Values Traded for Gains
Bitcoin didn't dip. ETH barely flinched. While Kirk's assassination shook political spheres, crypto markets treated it like noise—another Tuesday in digital asset volatility. Priorities laid bare: portfolio protection over principle defense.
The Hypocrisy of 'Decentralized' Ideals
Builders tout unstoppable code and permissionless networks, yet when free speech faces literal bullets, the community's response resembles Wall Street's reaction to ethics—calculate risk, avoid controversy, keep stacking sats.
Finance's Cold Calculus
Maybe crypto's real innovation isn't decentralized money—it's perfecting the art of monetizing outrage without taking sides. Kirk's legacy? Another stress test failed. Markets kept marching toward ATHs, proving once again: in crypto, principles are just another token to flip when fundamentals get shaky.

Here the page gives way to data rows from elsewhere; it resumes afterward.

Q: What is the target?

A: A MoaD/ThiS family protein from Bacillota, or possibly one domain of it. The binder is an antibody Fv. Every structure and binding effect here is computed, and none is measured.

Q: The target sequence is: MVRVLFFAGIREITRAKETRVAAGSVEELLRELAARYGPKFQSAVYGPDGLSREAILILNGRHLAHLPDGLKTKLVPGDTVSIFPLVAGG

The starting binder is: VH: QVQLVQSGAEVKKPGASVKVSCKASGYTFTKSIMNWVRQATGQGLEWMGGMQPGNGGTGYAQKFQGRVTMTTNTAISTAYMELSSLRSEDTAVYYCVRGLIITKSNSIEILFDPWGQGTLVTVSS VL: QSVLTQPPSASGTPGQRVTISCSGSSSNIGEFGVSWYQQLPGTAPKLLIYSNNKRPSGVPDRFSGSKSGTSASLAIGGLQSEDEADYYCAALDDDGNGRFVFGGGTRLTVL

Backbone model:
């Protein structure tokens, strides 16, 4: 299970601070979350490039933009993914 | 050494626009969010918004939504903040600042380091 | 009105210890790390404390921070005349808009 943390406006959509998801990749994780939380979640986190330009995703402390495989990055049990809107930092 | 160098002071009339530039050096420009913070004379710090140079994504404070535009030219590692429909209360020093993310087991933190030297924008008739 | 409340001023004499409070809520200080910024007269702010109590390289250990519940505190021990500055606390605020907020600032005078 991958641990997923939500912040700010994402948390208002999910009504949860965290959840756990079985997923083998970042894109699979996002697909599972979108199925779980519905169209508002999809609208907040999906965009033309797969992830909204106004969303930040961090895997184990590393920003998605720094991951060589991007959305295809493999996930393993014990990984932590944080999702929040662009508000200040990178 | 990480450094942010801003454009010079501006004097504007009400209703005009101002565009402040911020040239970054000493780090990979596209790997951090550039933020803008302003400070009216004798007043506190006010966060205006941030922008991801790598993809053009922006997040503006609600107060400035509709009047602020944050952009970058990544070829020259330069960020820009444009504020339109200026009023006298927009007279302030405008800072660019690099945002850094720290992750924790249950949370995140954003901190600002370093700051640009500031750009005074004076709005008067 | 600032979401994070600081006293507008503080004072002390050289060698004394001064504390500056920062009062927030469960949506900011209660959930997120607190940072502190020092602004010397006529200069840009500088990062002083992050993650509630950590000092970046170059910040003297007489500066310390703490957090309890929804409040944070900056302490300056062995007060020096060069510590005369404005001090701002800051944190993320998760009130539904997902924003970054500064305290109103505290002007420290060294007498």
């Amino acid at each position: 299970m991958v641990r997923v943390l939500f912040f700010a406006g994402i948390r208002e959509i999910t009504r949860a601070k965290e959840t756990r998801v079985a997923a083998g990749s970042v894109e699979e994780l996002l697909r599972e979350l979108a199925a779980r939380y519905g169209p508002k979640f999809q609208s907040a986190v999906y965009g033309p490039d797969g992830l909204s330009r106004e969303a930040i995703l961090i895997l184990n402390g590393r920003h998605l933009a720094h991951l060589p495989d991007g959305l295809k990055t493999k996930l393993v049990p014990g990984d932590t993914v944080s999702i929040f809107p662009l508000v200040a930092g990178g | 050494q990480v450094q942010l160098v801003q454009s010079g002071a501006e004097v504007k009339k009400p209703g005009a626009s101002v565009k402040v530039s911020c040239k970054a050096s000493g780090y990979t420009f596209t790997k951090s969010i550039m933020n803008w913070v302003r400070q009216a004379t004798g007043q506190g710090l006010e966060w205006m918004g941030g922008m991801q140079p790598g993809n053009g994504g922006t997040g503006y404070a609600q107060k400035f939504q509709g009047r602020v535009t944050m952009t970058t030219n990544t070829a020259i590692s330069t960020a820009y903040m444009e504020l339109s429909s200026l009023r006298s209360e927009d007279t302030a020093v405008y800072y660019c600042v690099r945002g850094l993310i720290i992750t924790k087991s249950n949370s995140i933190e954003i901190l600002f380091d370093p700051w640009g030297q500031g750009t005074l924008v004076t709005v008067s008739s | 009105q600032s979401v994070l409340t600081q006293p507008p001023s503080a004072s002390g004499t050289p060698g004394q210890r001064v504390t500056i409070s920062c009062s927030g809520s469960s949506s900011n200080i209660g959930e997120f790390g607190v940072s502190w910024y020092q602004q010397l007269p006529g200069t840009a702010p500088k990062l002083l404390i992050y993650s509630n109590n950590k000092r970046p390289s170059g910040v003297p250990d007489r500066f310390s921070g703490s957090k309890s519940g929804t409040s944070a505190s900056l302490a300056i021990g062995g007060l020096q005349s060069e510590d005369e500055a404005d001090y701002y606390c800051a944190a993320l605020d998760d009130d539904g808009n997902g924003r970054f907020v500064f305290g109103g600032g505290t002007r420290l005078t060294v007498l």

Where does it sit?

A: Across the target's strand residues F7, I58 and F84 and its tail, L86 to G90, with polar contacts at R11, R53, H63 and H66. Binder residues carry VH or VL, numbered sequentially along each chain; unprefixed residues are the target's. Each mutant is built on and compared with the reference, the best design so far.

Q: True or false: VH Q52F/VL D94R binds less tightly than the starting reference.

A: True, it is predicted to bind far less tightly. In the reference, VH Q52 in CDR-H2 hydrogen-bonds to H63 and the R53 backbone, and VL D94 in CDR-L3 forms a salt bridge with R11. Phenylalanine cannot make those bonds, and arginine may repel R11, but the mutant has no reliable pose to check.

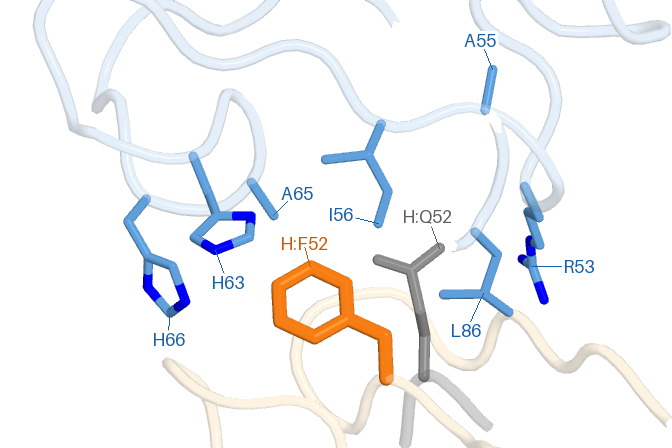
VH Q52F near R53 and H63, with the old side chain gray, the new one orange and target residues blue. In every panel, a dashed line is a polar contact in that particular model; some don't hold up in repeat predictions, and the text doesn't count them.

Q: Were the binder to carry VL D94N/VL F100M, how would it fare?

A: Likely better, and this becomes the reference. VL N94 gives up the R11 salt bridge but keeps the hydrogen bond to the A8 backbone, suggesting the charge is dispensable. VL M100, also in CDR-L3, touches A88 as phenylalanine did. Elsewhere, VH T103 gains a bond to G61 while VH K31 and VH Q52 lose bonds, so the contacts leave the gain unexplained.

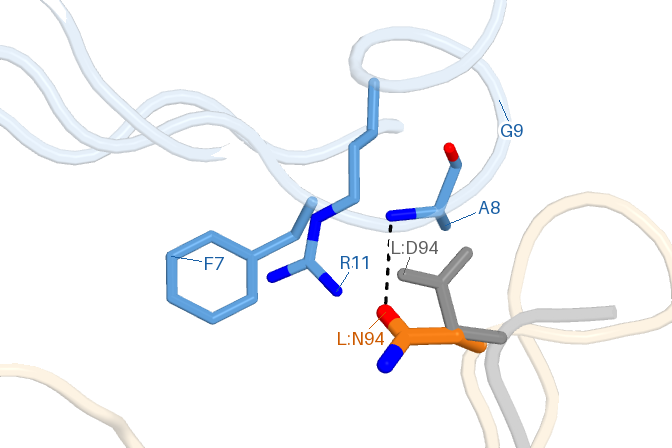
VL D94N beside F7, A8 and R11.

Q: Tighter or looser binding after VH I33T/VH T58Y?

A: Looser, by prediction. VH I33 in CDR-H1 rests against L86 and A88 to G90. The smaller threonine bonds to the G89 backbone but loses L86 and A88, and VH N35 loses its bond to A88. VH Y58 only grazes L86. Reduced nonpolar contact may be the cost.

Crypto, Free Speech, and Charlie Kirk
Bitcoin was invented with libertarian principles to be trustless and borderless, and free speech has long been a crucial issue for the crypto community.
Many prominent community figures strenuously pushed back against deplatforming under Biden’s Presidency, calling it a free speech violation.
Now, however, a new crisis clearly shows how far the space has transformed. Since the tragic murder of Charlie Kirk last week, President TRUMP has stirred up a mass firing campaign, targeting teachers, government workers, and ordinary citizens for alleged social media comments.
Last night, the FCC threatened ABC with the removal of its license, compelling the channel to cancel a popular talk show. This seems like a pretty open-and-shut free speech issue, but many crypto leaders apparently don’t see it that way.
The main reaction has been silence, causing some industry veterans to criticize this apparent hypocrisy.
It’s very telling that all of the advocacy groups in crypto who claimed “money is speech” when Roman Storm was tried in the Tornado Cash trial are silent now
Crypto is about protecting freedoms in government overreach.
Free speech is under attack and you’re afraid to stand up?
Since the crypto community rallied in support of free speech earlier this year, even winning significant support, this silence is particularly noteworthy.
These same leaders are often very close to the President, representing some of his largest donors. Their reactions paint a telling picture.
Silence and Gloating
Many leading figures have simply said nothing. David Bailey, a key Trump ally, condemned Kirk’s murder as an attack on free speech hours after it happened.
However, while civil liberties groups warn that President Trump’s participation in this firing spree is reminiscent of McCarthyism, Bailey has yet to make the same comparisons.
Some crypto leaders have taken a louder approach. Over the past few years, Cardano founder Charles Hoskinson repeatedly decried corporate attacks on free speech, criticizing private companies for their aggression against crypto.
This week, the same man has been justifying these crackdowns. He even used cliches about deplatforming that WOULD fit right in under the Biden administration:
“Freedom of speech doesn’t mean consequence-free speech. It means the government can’t deplatform you. Private individuals and businesses are absolutely free to discriminate as they see fit,” Hoskinson recently said.
All that is to say, this free speech controversy is a useful barometer for the crypto industry. Things have changed dramatically in the last few years, and the universal values from Satoshi’s day might not be quite so important now.
In this uncertain environment, it can be difficult to tell what the community still truly values.